Reynolds' "two eminent physiologists in a leading American university" were Howard Wilcox Haggard, associate professor of applied physiology at Yale, who has a propensity for alliteration as a popularizer of medicine* and one of his assistants named Leon A. Greenberg. After independent investigations with all types of U. S. cigarets Yalemen Haggard and Greenberg wrote in Science last February :
"Exactly what elements in the smoke exert the pleasurable physiological effects has never been determined, nor precisely what these effects are. Numerous theories have been advanced. But these theories merely show how little is known. . . . The answer we believe is nicotine. Smoking, we find, produces a definite, although temporary, increase in the concentration of blood sugar, and a corresponding increase in the rate of sugar combustion in the body. These effects certainly are due to the nicotine of the tobacco and they arise from the action of this alkaloid upon the adrenal glands. There can be little doubt that this is the source of at least a considerable part of the gratification from smoking. . . . Tobacco smoking, by inducing a hyperglycemia [excess of sugar in blood], may delay temporarily the development of hunger and relieve the fatigue and irritability that generally develop soon after the fasting level of blood sugar is reached. . . ."

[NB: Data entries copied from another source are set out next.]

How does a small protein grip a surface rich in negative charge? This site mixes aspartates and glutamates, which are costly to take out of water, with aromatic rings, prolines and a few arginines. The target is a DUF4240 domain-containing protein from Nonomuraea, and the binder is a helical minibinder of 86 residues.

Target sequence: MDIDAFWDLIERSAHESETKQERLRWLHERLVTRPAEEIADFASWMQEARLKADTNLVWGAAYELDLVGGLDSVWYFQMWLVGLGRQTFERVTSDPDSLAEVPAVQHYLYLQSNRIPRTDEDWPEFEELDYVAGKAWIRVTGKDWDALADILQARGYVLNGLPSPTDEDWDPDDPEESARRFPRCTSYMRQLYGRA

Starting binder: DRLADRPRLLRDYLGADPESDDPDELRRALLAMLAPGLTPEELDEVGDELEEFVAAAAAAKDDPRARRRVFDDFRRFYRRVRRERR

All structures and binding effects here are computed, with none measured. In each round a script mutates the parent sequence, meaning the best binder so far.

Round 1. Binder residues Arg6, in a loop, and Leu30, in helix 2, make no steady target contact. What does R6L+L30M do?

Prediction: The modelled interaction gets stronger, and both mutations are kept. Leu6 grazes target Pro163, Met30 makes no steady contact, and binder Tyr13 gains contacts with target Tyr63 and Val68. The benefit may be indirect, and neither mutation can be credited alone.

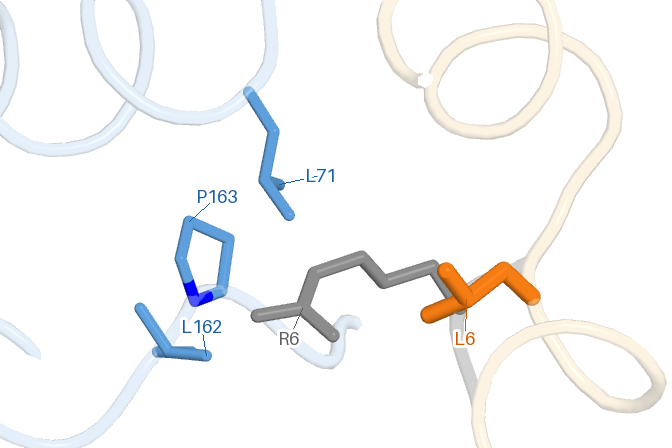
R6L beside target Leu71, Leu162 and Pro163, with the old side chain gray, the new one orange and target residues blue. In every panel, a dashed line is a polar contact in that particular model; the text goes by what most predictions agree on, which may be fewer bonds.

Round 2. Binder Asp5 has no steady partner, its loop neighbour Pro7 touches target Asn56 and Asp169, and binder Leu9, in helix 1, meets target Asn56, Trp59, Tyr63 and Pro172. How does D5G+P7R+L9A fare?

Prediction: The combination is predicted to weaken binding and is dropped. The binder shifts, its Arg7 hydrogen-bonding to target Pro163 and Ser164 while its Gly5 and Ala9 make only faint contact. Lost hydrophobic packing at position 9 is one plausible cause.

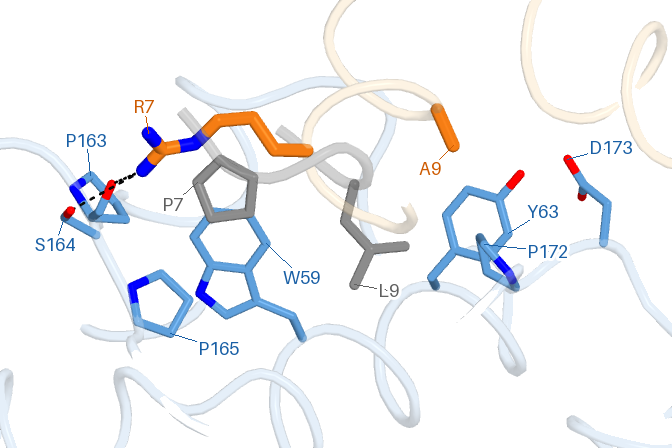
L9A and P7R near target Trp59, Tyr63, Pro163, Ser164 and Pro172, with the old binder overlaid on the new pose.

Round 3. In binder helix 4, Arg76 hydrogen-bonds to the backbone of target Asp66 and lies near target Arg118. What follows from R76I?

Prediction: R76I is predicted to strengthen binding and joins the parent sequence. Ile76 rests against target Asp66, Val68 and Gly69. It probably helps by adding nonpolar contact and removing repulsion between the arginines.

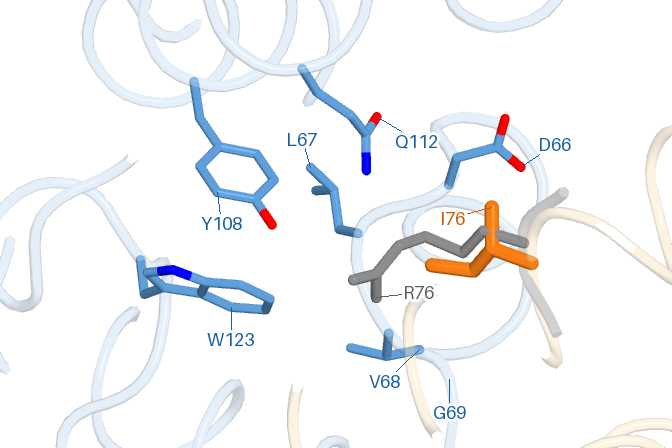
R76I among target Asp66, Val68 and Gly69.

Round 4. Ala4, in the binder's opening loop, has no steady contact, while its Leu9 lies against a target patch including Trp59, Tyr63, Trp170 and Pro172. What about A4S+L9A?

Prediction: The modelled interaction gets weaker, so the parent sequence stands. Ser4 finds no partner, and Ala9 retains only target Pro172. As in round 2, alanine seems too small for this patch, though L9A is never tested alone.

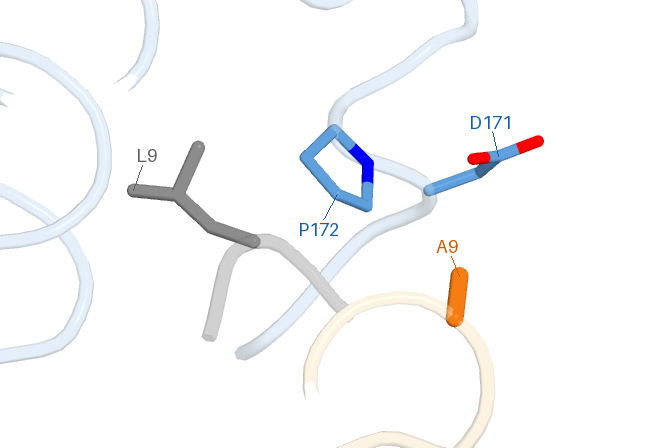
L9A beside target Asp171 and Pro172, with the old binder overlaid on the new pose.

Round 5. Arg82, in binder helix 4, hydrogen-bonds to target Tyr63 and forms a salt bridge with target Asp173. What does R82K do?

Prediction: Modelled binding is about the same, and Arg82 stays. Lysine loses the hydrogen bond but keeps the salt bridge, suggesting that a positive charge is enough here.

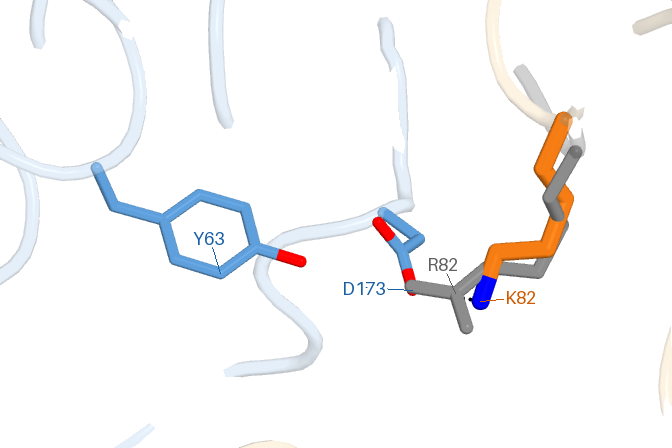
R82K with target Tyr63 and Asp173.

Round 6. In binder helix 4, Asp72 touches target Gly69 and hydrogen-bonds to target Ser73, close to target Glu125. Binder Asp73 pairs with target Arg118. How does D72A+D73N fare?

Dr. Haggard was far from pleased when Mr. Esty pounced on his Science article as the foundation for a Camel advertisement. The article was, like the Lundbergs' work, simply a minuscule chip in a large scientific mosaic. Last week at Yale Dr. Haggard stormed as angrily as a quiet, logical man of science can: "Smoking may be harmful. Constant stimulation of the adrenals may be harmful. We don't know." Even so, the Reynolds company and any other tobacco manufacturer who cared to ape its advertising seemed to have plausible scientific grounds for claiming that an occasional cigaret between meals is a harmless pick-me-up.
*Howard Haggard books: Devils, Drugs, and Doctors; Mystery, Magic, and Medicine; The Lame, the Bait, and the Blind; The Science of Health and Disease.